--- Records Enclosed Below ---

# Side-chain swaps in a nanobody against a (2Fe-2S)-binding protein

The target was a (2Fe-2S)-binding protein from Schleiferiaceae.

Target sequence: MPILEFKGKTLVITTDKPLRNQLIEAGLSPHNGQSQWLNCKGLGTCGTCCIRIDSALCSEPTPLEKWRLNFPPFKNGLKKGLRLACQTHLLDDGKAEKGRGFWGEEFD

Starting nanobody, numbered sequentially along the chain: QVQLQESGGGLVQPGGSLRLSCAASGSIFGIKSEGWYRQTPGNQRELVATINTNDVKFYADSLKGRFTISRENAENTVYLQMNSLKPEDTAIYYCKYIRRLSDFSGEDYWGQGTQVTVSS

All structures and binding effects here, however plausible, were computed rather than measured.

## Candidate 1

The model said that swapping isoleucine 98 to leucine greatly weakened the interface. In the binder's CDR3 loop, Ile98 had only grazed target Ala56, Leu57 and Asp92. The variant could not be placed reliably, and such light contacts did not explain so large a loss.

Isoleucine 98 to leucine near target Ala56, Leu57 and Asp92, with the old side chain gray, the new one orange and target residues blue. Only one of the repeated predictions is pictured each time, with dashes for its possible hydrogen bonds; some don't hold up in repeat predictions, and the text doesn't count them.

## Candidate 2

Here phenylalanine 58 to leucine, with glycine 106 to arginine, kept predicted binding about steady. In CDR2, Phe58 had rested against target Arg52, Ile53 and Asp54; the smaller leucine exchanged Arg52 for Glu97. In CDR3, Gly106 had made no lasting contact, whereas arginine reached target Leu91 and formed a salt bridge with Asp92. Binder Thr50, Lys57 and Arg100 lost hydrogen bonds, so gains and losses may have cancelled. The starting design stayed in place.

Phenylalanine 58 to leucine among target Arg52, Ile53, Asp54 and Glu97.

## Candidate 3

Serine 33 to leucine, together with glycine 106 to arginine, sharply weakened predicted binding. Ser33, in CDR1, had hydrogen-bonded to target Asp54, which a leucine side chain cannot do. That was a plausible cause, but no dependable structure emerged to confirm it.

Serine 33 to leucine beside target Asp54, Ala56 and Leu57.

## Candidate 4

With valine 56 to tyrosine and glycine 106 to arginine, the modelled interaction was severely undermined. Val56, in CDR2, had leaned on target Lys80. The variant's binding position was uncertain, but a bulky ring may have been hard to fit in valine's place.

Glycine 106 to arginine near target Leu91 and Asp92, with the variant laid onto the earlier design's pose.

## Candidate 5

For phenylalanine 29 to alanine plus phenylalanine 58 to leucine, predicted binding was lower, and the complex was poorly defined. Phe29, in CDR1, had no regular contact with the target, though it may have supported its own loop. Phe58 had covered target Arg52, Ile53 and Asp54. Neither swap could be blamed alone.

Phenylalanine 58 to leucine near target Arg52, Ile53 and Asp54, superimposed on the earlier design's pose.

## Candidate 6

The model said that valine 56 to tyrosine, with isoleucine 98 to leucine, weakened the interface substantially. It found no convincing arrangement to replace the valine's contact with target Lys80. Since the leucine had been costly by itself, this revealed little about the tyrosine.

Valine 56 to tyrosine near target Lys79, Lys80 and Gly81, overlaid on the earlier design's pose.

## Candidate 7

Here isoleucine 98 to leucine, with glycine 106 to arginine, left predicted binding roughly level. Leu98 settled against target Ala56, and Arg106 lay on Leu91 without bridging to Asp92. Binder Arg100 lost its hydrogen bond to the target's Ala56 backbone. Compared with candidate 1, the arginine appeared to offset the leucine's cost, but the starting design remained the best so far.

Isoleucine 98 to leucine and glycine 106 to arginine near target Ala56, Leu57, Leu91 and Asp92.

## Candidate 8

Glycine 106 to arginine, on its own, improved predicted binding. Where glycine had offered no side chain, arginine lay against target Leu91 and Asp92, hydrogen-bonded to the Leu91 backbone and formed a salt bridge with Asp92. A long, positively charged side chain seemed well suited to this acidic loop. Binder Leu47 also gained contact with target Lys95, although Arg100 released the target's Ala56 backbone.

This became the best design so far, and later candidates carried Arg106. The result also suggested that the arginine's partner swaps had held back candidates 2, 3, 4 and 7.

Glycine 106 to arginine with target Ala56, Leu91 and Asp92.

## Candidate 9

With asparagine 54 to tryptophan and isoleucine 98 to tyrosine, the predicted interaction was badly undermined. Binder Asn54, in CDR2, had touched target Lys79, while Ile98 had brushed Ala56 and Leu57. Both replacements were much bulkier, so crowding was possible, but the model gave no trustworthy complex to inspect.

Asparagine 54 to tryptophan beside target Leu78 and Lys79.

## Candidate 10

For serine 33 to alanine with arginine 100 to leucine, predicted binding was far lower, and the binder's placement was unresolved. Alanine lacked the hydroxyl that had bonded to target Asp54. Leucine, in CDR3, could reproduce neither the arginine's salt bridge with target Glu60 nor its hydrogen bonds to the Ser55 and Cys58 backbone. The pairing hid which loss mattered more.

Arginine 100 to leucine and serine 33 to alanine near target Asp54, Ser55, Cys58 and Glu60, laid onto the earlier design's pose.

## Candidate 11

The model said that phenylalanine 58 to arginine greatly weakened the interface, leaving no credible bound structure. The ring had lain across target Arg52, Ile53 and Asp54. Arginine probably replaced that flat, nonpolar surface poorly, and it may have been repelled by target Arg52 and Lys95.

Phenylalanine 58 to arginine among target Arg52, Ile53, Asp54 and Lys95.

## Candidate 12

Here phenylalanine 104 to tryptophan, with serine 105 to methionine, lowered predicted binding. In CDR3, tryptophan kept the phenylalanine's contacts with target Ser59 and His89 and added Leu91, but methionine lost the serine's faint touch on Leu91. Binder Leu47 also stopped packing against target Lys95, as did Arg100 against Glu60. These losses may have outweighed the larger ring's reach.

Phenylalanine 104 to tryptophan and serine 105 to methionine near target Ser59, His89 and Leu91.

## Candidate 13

--- End of Enclosed Records ---

### Activity
Would you please return all lines of the data that include the word "near"?

### Solution to this problem
Isoleucine 98 to leucine near target Ala56, Leu57 and Asp92, with the old side chain gray, the new one orange and target residues blue. Only one of the repeated predictions is pictured each time, with dashes for its possible hydrogen bonds; some don't hold up in repeat predictions, and the text doesn't count them.
Glycine 106 to arginine near target Leu91 and Asp92, with the variant laid onto the earlier design's pose.
Phenylalanine 58 to leucine near target Arg52, Ile53 and Asp54, superimposed on the earlier design's pose.
Valine 56 to tyrosine near target Lys79, Lys80 and Gly81, overlaid on the earlier design's pose.
Isoleucine 98 to leucine and glycine 106 to arginine near target Ala56, Leu57, Leu91 and Asp92.
Arginine 100 to leucine and serine 33 to alanine near target Asp54, Ser55, Cys58 and Glu60, laid onto the earlier design's pose.
Phenylalanine 104 to tryptophan and serine 105 to methionine near target Ser59, His89 and Leu91.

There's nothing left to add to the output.